[[ RECORDS FOR THIS EXERCISE open ]]

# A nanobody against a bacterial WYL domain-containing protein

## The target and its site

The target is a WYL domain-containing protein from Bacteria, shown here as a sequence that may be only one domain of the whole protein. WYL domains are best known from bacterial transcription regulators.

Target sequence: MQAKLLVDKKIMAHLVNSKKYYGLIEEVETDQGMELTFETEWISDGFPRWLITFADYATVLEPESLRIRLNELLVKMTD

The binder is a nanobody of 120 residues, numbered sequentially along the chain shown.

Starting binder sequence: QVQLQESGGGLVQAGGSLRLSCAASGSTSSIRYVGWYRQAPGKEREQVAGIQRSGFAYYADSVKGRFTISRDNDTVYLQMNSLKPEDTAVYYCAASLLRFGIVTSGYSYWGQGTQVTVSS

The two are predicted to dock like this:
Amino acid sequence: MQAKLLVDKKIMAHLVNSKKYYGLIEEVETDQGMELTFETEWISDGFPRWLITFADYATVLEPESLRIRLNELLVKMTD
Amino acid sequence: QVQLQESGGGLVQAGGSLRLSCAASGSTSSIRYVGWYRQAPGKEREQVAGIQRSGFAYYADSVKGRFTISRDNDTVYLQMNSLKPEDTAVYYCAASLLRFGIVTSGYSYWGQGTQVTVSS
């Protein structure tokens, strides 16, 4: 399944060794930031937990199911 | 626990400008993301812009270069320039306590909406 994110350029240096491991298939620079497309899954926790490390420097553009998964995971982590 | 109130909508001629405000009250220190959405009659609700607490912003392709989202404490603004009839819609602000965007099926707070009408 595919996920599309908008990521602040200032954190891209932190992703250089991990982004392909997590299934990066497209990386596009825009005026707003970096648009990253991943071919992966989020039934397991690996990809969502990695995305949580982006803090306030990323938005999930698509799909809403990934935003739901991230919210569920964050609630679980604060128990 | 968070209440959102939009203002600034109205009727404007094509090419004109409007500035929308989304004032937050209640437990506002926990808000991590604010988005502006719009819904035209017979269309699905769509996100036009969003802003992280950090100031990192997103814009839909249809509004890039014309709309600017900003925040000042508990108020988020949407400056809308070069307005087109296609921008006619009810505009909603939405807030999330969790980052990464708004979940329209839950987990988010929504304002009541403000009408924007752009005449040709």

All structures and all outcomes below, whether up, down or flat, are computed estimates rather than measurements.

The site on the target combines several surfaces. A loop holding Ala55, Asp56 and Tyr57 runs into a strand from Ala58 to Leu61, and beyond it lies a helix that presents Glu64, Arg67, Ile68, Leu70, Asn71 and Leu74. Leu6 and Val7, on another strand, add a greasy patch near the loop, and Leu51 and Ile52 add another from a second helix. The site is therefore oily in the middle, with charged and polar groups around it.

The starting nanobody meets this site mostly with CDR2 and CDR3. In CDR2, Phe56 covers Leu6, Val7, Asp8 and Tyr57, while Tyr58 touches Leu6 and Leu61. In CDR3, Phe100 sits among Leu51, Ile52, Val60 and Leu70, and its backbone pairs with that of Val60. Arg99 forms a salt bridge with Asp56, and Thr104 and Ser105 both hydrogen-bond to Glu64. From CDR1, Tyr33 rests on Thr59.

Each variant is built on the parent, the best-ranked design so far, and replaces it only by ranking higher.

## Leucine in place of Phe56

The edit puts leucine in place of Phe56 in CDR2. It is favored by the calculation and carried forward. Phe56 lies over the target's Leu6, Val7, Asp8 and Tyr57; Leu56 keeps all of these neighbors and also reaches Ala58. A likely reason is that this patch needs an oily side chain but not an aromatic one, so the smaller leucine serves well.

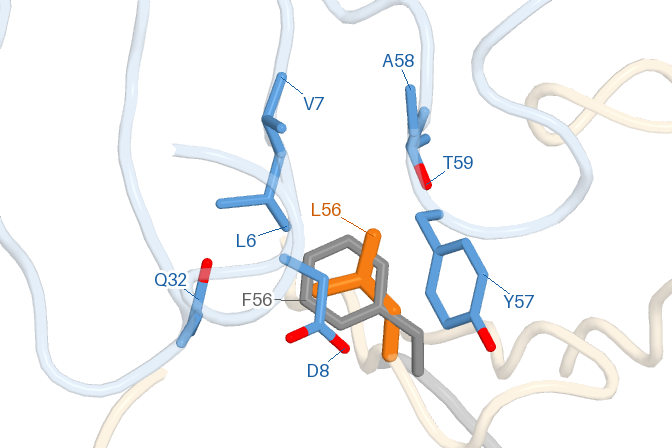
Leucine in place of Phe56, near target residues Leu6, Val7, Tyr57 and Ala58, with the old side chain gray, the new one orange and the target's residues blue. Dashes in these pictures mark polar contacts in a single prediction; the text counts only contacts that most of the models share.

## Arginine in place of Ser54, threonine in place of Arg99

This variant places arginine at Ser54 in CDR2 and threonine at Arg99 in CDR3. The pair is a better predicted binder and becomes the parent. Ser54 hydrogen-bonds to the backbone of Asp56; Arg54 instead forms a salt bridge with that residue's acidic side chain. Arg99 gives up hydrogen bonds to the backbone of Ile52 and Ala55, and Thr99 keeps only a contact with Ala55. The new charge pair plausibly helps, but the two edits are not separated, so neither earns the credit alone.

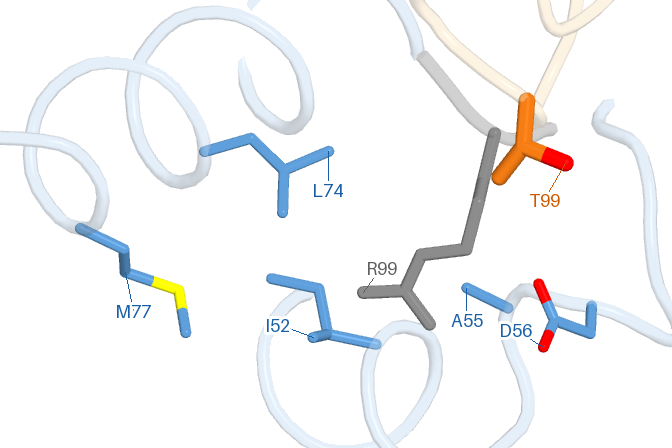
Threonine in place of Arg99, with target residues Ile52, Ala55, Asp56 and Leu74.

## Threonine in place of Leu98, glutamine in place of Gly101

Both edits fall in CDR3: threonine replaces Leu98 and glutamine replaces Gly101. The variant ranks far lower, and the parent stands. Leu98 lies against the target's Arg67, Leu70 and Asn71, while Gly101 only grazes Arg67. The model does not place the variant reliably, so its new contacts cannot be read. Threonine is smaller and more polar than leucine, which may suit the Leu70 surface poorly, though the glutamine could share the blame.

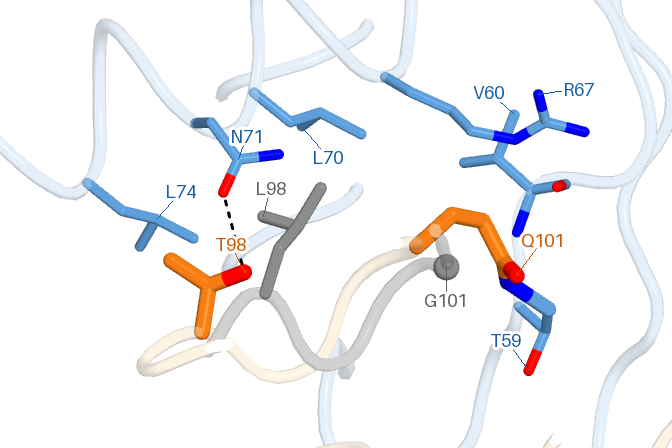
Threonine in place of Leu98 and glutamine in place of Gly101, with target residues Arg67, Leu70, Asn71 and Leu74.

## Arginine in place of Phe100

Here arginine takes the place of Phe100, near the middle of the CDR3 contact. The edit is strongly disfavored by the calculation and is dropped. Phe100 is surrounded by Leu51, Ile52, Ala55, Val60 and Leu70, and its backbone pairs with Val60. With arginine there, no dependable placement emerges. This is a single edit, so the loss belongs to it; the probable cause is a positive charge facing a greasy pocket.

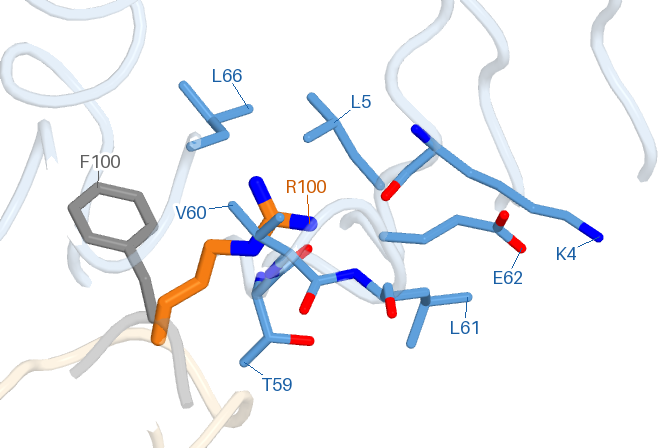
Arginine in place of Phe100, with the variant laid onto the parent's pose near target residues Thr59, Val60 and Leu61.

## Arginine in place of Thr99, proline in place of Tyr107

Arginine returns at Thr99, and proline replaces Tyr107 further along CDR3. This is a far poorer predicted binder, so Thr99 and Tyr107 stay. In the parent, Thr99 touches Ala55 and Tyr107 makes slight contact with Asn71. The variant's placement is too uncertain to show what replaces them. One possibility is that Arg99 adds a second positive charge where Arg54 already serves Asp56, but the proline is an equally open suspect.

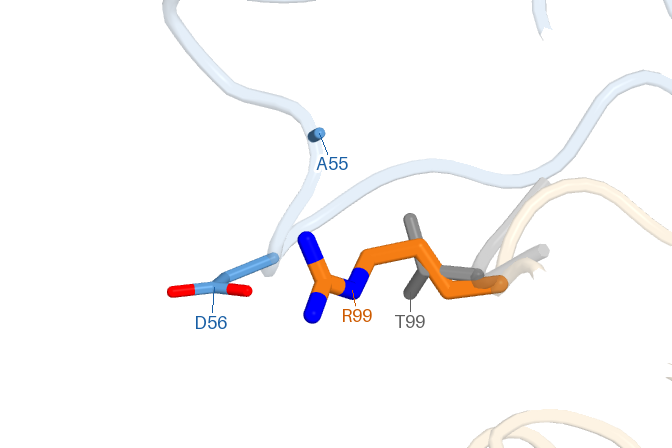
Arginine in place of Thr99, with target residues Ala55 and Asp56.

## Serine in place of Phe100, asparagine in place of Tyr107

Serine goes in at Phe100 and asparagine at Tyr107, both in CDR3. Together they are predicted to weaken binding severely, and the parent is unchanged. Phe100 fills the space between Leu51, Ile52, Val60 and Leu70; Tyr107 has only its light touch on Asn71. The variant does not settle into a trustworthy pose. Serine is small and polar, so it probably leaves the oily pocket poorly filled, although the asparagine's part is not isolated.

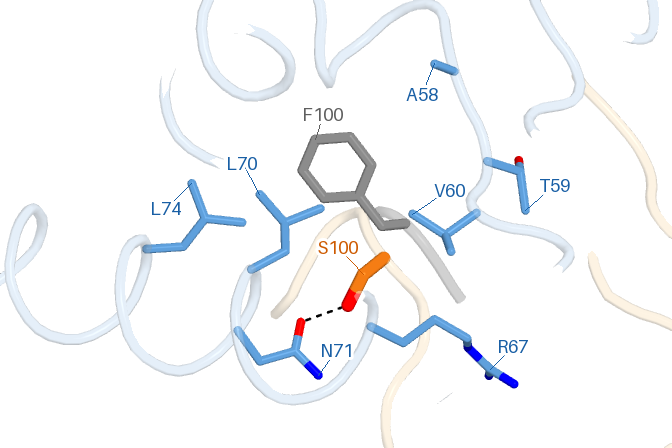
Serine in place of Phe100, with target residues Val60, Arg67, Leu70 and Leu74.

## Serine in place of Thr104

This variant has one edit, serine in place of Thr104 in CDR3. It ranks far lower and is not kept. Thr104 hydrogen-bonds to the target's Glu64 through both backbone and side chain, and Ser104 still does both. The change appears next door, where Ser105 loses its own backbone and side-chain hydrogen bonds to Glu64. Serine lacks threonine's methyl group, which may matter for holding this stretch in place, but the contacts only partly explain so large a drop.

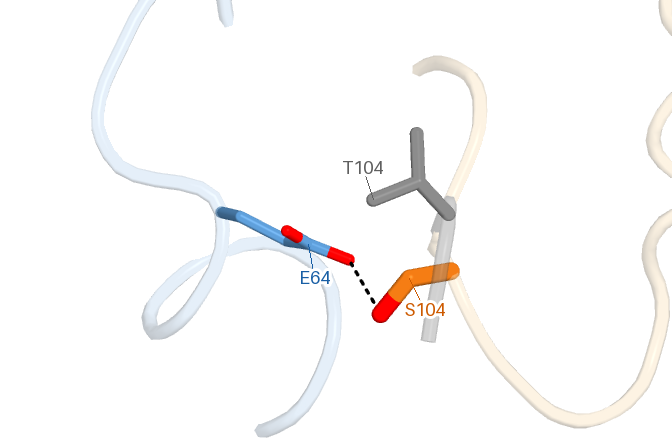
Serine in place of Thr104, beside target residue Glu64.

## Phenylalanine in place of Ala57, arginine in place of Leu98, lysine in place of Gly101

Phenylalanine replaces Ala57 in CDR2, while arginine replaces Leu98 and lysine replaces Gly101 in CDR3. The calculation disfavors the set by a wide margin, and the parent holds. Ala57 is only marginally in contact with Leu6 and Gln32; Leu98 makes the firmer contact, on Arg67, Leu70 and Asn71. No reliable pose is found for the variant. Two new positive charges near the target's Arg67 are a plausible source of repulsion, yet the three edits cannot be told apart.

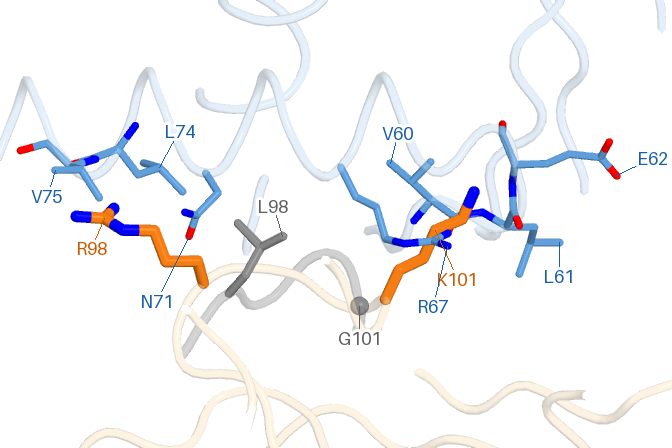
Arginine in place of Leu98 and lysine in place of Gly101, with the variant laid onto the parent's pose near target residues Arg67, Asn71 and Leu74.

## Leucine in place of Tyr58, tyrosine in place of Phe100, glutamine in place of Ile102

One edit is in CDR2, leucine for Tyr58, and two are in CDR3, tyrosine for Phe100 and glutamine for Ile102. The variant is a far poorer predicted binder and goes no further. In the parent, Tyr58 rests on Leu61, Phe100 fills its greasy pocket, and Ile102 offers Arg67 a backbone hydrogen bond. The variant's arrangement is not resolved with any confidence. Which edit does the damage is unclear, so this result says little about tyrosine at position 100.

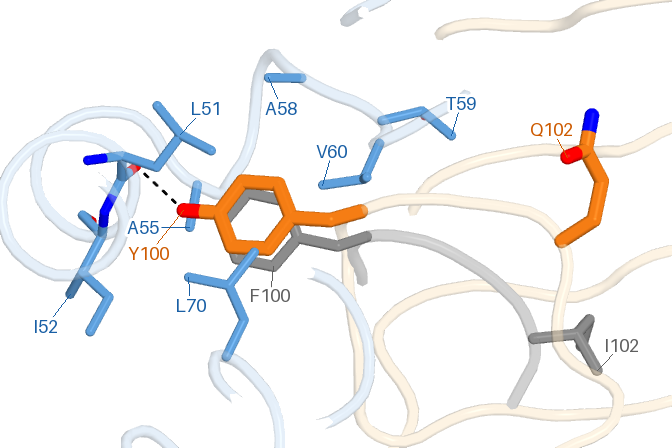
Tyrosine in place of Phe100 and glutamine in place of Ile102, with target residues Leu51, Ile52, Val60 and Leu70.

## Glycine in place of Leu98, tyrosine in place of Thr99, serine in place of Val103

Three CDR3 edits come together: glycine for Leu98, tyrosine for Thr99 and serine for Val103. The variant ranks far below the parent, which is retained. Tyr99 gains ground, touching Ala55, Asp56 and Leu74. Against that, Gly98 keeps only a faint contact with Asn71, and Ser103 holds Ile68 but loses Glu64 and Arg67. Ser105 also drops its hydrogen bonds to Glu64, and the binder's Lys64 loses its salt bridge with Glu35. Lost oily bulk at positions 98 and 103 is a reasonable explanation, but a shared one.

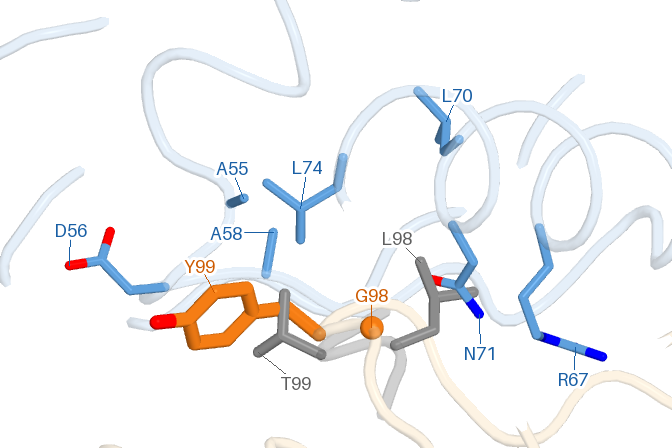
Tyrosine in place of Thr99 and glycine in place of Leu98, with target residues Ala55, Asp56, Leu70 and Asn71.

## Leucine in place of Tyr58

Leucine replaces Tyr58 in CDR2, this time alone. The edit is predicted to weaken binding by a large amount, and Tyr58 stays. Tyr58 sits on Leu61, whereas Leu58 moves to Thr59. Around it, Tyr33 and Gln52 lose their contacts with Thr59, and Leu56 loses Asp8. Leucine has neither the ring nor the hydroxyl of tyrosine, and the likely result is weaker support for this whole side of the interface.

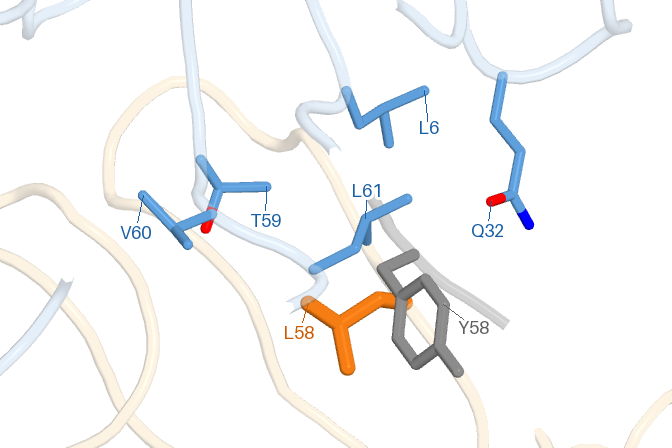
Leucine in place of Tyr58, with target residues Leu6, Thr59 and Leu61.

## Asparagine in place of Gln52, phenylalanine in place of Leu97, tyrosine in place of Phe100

[[ RECORDS FOR THIS EXERCISE closed ]]

> WORK REQUIRED:
Which lines of the data contain the string "large"? Copy each of them.

> SOLUTION TO THIS TASK:
This variant has one edit, serine in place of Thr104 in CDR3. It ranks far lower and is not kept. Thr104 hydrogen-bonds to the target's Glu64 through both backbone and side chain, and Ser104 still does both. The change appears next door, where Ser105 loses its own backbone and side-chain hydrogen bonds to Glu64. Serine lacks threonine's methyl group, which may matter for holding this stretch in place, but the contacts only partly explain so large a drop.
Leucine replaces Tyr58 in CDR2, this time alone. The edit is predicted to weaken binding by a large amount, and Tyr58 stays. Tyr58 sits on Leu61, whereas Leu58 moves to Thr59. Around it, Tyr33 and Gln52 lose their contacts with Thr59, and Leu56 loses Asp8. Leucine has neither the ring nor the hydroxyl of tyrosine, and the likely result is weaker support for this whole side of the interface.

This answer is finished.